Brief: Quote exactly the lines spanning from the top of the data below to the line that contains "The starting design was", including both.

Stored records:
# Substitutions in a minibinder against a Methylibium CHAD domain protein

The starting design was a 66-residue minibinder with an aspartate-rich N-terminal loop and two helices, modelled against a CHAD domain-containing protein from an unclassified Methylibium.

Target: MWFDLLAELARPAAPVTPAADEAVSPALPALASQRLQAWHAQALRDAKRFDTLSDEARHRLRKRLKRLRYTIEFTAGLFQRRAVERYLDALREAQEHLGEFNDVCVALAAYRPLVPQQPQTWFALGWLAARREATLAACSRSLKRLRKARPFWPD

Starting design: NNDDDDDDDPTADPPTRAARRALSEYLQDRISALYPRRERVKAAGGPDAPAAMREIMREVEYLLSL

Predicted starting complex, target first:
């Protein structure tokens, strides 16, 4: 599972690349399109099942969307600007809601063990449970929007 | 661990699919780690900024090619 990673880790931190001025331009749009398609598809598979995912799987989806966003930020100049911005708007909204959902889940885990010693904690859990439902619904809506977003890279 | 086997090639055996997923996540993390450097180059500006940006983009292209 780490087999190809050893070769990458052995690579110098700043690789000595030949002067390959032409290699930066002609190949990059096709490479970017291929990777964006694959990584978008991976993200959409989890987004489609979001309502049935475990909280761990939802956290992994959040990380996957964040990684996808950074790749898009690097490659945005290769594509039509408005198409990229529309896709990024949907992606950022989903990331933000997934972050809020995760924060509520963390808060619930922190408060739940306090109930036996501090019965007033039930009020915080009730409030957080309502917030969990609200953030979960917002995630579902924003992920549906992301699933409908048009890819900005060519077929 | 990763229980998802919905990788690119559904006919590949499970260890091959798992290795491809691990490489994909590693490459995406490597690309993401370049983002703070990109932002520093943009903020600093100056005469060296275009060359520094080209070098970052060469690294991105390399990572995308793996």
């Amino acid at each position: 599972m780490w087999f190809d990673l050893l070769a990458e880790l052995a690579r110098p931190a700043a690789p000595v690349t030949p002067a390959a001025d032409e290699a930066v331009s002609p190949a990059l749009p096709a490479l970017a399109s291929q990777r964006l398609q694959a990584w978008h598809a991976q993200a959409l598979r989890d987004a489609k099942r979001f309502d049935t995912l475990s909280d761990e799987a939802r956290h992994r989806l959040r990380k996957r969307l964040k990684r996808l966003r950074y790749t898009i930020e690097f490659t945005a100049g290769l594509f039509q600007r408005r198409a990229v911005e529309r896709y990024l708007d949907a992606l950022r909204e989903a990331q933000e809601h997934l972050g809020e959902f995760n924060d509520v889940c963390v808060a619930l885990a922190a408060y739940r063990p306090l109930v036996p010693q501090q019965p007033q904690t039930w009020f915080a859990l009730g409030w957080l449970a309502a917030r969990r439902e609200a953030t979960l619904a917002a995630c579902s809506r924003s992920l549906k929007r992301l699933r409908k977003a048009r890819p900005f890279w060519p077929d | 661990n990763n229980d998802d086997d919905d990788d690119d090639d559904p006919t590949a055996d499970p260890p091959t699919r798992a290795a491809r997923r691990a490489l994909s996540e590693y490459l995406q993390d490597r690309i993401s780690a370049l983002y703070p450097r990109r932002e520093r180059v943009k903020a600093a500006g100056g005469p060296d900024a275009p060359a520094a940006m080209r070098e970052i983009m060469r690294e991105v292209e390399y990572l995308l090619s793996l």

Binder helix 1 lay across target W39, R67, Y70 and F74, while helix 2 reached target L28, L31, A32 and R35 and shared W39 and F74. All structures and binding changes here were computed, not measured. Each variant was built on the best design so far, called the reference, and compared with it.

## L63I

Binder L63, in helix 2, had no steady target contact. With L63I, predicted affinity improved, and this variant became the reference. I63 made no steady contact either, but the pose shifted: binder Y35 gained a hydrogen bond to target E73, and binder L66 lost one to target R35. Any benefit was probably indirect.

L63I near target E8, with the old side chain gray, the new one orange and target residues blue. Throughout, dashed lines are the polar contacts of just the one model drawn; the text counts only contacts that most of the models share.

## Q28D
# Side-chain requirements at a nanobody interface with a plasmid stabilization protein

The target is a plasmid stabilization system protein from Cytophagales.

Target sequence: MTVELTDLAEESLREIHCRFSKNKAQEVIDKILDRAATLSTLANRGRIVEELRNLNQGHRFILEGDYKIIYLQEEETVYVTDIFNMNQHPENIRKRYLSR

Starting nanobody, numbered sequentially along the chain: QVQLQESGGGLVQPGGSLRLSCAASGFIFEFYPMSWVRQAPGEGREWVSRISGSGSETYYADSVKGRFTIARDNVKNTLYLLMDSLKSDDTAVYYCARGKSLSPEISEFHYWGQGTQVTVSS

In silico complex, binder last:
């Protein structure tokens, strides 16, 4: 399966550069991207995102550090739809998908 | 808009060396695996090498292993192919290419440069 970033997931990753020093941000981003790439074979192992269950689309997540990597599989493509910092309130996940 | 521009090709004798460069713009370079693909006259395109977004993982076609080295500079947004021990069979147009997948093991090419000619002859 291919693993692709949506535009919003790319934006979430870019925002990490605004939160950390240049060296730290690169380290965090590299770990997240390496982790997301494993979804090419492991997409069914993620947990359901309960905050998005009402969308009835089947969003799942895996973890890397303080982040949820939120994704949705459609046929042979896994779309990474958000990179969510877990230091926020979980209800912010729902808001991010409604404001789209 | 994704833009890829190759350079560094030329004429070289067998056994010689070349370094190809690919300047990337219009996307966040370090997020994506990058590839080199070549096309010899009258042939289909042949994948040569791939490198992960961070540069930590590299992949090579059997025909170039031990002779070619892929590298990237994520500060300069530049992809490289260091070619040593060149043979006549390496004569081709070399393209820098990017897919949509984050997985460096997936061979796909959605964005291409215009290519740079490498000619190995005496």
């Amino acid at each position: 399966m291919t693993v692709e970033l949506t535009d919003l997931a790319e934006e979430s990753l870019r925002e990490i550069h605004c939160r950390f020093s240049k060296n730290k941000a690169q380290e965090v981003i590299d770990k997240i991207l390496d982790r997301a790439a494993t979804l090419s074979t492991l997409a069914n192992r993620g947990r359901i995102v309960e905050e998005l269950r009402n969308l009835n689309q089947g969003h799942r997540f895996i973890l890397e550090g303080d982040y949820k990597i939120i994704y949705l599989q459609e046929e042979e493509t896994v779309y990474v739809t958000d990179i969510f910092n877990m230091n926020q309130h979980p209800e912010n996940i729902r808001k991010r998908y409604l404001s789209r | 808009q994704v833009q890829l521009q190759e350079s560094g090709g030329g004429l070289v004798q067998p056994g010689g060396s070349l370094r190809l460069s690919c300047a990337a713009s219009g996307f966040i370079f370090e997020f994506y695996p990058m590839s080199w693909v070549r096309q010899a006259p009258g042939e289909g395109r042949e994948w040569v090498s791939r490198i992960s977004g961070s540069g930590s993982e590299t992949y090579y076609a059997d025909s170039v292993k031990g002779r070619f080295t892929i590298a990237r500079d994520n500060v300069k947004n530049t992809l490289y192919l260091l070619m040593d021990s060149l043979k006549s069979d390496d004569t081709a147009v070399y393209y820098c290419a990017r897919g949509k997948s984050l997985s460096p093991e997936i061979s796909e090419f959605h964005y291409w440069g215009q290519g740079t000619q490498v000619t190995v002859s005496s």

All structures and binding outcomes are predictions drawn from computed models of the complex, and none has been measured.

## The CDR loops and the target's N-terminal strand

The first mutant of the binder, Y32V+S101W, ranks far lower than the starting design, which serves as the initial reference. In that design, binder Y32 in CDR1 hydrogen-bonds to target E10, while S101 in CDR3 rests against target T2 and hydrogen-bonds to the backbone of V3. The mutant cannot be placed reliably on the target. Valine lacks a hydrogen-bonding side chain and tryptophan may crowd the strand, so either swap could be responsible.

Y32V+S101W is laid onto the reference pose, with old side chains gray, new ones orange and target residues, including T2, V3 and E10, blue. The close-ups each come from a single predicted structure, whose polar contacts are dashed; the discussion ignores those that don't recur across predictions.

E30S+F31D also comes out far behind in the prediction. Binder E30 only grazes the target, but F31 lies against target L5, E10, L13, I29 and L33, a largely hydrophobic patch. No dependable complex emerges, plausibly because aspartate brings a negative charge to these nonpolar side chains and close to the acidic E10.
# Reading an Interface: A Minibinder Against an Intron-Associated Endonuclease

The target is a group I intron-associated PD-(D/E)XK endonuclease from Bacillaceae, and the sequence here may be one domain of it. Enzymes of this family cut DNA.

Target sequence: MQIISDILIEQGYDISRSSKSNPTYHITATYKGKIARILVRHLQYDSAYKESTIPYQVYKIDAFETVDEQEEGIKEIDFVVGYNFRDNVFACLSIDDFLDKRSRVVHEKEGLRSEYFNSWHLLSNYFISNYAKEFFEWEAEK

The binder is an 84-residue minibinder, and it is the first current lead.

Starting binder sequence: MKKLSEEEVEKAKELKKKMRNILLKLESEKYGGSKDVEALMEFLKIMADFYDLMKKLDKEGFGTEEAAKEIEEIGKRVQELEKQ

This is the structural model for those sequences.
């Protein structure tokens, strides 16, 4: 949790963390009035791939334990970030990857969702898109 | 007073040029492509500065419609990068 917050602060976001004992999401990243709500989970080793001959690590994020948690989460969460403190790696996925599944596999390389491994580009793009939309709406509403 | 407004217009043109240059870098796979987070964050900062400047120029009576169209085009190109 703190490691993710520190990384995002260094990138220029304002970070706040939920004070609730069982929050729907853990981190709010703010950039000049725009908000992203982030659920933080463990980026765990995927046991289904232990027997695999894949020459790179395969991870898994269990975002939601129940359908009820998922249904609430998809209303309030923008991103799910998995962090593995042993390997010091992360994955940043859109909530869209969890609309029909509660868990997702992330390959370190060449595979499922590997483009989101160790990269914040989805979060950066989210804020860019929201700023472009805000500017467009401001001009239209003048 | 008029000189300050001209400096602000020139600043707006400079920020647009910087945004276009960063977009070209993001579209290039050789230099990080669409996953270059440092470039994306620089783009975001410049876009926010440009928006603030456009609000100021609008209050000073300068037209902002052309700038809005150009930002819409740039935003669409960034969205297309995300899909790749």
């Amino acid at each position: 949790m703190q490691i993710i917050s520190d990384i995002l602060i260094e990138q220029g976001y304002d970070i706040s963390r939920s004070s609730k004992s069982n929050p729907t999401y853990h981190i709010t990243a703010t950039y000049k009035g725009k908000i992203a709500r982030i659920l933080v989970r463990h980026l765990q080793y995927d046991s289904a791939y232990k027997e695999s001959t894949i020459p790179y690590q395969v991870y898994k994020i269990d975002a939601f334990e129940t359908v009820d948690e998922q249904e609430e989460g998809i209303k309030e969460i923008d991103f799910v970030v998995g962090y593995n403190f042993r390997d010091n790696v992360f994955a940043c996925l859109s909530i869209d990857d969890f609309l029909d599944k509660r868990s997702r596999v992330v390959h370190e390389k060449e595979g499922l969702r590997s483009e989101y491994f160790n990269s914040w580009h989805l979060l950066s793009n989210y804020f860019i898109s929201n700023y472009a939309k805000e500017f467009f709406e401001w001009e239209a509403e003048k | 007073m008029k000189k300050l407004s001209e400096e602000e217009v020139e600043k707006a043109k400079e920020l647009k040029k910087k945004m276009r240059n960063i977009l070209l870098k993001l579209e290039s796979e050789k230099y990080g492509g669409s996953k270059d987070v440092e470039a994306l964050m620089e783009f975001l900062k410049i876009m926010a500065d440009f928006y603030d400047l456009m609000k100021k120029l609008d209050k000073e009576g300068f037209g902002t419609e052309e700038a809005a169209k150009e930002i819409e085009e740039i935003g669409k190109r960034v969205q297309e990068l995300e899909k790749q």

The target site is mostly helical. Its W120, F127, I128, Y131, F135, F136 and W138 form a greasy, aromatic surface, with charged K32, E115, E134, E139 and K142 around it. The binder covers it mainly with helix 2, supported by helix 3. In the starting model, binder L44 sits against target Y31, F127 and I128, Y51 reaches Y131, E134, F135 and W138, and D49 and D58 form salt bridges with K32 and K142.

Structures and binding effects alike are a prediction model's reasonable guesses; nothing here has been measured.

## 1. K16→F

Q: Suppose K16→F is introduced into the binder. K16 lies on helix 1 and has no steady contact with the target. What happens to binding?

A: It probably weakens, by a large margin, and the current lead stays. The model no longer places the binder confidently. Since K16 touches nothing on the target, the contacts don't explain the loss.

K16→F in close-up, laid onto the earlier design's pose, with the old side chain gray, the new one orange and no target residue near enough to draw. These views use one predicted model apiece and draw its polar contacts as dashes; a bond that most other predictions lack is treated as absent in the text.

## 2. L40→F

Response area:
# Substitutions in a minibinder against a Methylibium CHAD domain protein

The starting design was a 66-residue minibinder with an aspartate-rich N-terminal loop and two helices, modelled against a CHAD domain-containing protein from an unclassified Methylibium.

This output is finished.